Marvin Gaye singles chronology
| "What's Going On" (1971) | "Mercy Mercy Me (The Ecology)" (1971) | "Inner City Blues (Make Me Wanna Holler)" (1971) |

= Mercy Mercy Me (The Ecology) =

"Mercy Mercy Me (The Ecology)" is the second single from American singer-songwriter Marvin Gaye's 1971 album, What's Going On. Following the breakthrough of the title track's success, the song, written solely by Gaye, became regarded as one of popular music's most poignant anthems of sorrow regarding the environment. Led by Gaye playing piano, strings conducted by Paul Riser and David Van De Pitte, multi-tracking vocals from Gaye and the Andantes, multiple background instruments provided by the Funk Brothers and a leading sax solo by Wild Bill Moore. The song rose to #4 in Billboard, #2 in Record World and #4 in Cash Box. It was also #1 on the R&B Singles charts August 14 through to August 27, 1971. The song also brought Gaye one of his rare appearances on the Adult Contemporary chart, where it peaked at number 34. In Canada, "Mercy Mercy Me" spent two weeks at number 9.

The distinctive percussive sound heard on the track was allegedly a wood block struck by a rubber mallet, drenched in studio reverb.

As the single became his second million-seller from What's Going On, the album started on the soul album charts in the top five and began charging up the pop rankings. "Mercy Mercy Me (The Ecology)" soon became one of Gaye's most famous songs in his extensive catalogue. In 2002 it was his third single recording to win a "Grammy Hall of Fame" Award. As on "Inner City Blues", Bob Babbitt, not James Jamerson, plays the bass line.

==Reception==
Cash Box described the song as being "a similar chugging ballad effort" to "What's Going On," stating that "the easy going surface lies gently above an exciting rhythm track." Record World said that the song "couldn't be more perfect" and reflects how Gaye "developed a style uniquely his own."

==Music video==
In 1991, a music video of the song was released by Motown Records, featuring appearances by celebrities such as Big Daddy Kane, Bobby Brown, Diana Ross, David Bowie and Wesley Snipes.

==B-side==
The B-side, "Sad Tomorrows", was the early version of "Flying High". This song featured on the 40th-anniversary edition of the album. Lyrically, the songs are both the same except "Sad Tomorrows" is a quick two-minute snippet.

==Personnel==
- Marvin Gaye – lead and background vocals, piano, Mellotron
- The Andantes – additional background (harmony) vocals
- Wild Bill Moore – tenor saxophone solo
- David Van De Pitte – string conduction
- The Funk Brothers – other instrumentation

==Certifications==

| Region | Certification | Certified units/sales |
| New Zealand (RMNZ) | Gold | 15,000^{‡} |
| United Kingdom (BPI) | Silver | 200,000^{‡} |
^{‡} Sales+streaming figures based on certification alone.

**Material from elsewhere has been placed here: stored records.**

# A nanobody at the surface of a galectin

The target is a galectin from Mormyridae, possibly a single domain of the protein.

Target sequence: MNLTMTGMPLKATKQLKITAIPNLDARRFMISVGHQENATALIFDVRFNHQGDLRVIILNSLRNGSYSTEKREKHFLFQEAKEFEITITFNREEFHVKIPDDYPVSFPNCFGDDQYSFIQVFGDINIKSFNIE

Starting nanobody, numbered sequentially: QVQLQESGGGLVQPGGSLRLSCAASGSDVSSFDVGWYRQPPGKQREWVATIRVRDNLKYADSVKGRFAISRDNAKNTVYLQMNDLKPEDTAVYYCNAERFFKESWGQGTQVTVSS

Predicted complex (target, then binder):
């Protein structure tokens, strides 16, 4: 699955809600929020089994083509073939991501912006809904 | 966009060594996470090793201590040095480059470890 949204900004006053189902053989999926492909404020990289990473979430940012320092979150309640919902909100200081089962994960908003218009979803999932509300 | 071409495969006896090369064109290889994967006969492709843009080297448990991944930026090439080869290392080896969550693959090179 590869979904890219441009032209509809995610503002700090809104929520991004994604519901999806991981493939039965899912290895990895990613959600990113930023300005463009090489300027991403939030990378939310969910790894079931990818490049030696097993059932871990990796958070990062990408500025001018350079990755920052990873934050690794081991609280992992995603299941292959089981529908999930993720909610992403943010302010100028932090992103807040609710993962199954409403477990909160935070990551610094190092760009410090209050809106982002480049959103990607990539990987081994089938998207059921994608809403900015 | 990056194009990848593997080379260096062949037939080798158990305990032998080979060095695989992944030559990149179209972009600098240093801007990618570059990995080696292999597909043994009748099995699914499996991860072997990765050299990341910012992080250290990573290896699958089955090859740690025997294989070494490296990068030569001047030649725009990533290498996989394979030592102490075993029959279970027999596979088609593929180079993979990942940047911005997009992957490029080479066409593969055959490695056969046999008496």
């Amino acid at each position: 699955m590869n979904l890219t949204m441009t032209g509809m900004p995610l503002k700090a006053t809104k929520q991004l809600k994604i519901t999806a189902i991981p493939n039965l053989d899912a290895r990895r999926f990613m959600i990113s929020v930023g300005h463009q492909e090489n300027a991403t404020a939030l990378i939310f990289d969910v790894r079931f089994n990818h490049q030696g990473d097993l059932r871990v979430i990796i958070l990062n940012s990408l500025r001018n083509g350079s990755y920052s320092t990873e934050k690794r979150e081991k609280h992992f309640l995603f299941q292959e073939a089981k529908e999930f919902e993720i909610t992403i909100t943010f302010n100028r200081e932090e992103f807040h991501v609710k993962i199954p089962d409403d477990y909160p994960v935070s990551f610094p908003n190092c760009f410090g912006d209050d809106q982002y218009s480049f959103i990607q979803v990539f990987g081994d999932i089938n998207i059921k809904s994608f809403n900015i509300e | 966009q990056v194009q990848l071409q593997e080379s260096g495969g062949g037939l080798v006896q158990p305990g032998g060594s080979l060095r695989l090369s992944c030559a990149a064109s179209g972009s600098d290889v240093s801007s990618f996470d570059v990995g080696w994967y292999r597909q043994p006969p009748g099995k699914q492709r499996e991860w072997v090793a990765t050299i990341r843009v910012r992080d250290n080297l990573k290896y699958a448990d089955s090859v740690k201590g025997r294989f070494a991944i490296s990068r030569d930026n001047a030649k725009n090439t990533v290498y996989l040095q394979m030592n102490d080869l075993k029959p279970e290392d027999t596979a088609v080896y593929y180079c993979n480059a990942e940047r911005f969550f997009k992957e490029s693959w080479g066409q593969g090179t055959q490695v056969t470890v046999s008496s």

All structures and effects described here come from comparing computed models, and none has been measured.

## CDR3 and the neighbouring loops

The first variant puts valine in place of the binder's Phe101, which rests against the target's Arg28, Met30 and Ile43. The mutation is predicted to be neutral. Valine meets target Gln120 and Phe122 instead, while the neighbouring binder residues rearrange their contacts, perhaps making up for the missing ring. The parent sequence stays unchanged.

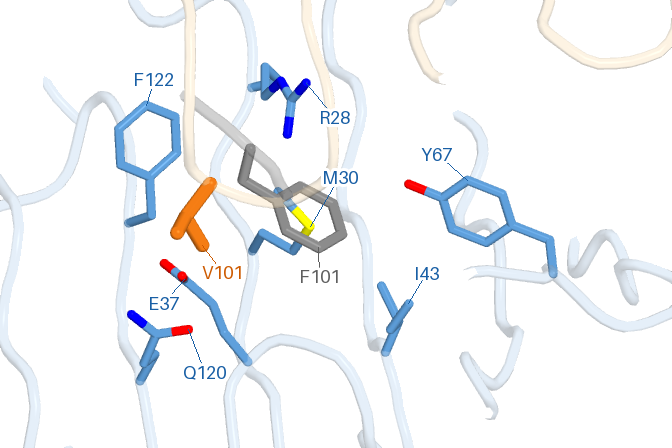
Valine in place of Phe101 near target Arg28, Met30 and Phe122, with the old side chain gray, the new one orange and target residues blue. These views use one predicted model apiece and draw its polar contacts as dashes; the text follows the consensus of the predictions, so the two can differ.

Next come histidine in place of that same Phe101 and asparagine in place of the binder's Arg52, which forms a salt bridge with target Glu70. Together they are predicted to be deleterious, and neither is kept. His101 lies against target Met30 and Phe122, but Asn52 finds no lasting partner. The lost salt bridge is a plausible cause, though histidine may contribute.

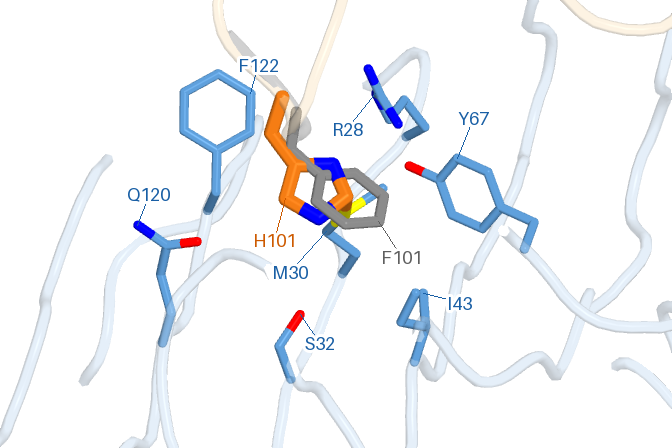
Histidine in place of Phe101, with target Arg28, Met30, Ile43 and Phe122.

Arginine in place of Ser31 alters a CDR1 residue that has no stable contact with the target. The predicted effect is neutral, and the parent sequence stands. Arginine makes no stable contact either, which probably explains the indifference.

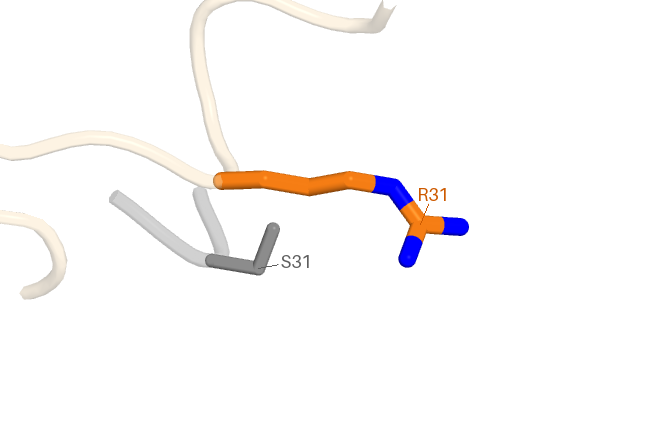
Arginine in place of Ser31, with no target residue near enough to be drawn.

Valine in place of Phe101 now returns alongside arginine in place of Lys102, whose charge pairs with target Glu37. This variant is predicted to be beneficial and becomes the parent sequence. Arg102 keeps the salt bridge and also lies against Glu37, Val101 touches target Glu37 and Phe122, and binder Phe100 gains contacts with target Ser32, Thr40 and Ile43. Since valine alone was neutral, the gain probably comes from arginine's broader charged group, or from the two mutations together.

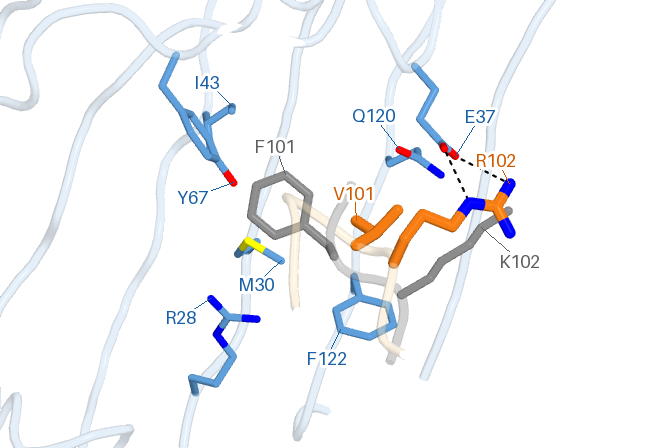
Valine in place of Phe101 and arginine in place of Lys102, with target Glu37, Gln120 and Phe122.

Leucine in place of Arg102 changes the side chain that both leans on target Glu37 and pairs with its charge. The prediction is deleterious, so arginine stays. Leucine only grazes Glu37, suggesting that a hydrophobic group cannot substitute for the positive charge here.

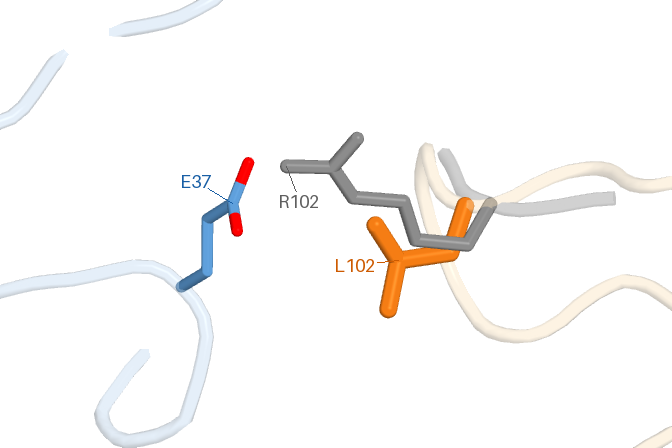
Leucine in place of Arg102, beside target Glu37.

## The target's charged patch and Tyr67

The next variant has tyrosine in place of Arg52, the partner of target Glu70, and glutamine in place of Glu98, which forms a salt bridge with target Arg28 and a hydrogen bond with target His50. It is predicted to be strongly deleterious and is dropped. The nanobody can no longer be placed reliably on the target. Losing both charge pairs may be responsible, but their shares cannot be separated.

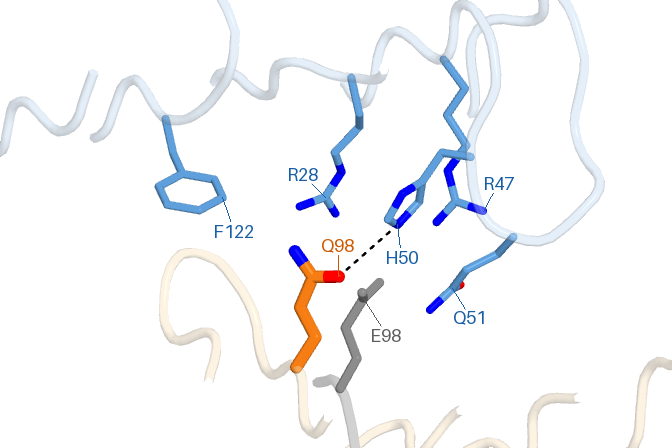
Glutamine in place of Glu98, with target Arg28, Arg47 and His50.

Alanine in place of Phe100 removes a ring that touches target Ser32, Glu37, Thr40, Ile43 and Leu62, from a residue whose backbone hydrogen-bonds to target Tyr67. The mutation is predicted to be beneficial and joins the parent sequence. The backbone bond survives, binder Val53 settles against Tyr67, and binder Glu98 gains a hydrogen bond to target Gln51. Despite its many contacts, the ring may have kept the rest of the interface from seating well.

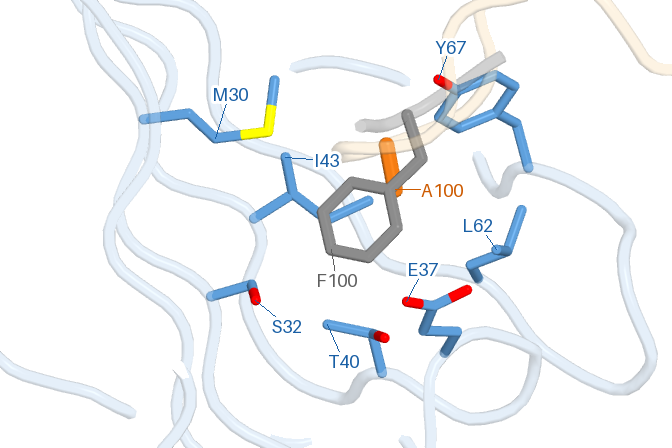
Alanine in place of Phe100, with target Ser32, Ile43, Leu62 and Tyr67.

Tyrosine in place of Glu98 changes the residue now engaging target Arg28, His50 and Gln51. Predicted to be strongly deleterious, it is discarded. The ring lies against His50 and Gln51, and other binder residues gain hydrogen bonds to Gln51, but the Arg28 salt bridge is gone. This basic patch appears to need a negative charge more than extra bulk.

==Notable cover versions==
- In December 1990, British singer Robert Palmer combined the song in a medley with Gaye's 1976 hit "I Want You". Palmer's single reached number 16 on the Billboard Hot 100 and number 4 on the Adult Contemporary chart in early 1991. It also reached number 9 on the UK Singles Chart.
- In 2006, American rock band The Strokes covered the track as a B-side to their single "You Only Live Once", featuring Eddie Vedder (of Pearl Jam) sharing vocals with Casablancas, and Josh Homme (of Queens of the Stone Age, Kyuss, Them Crooked Vultures and Eagles of Death Metal) playing drums alongside Fabrizio Moretti.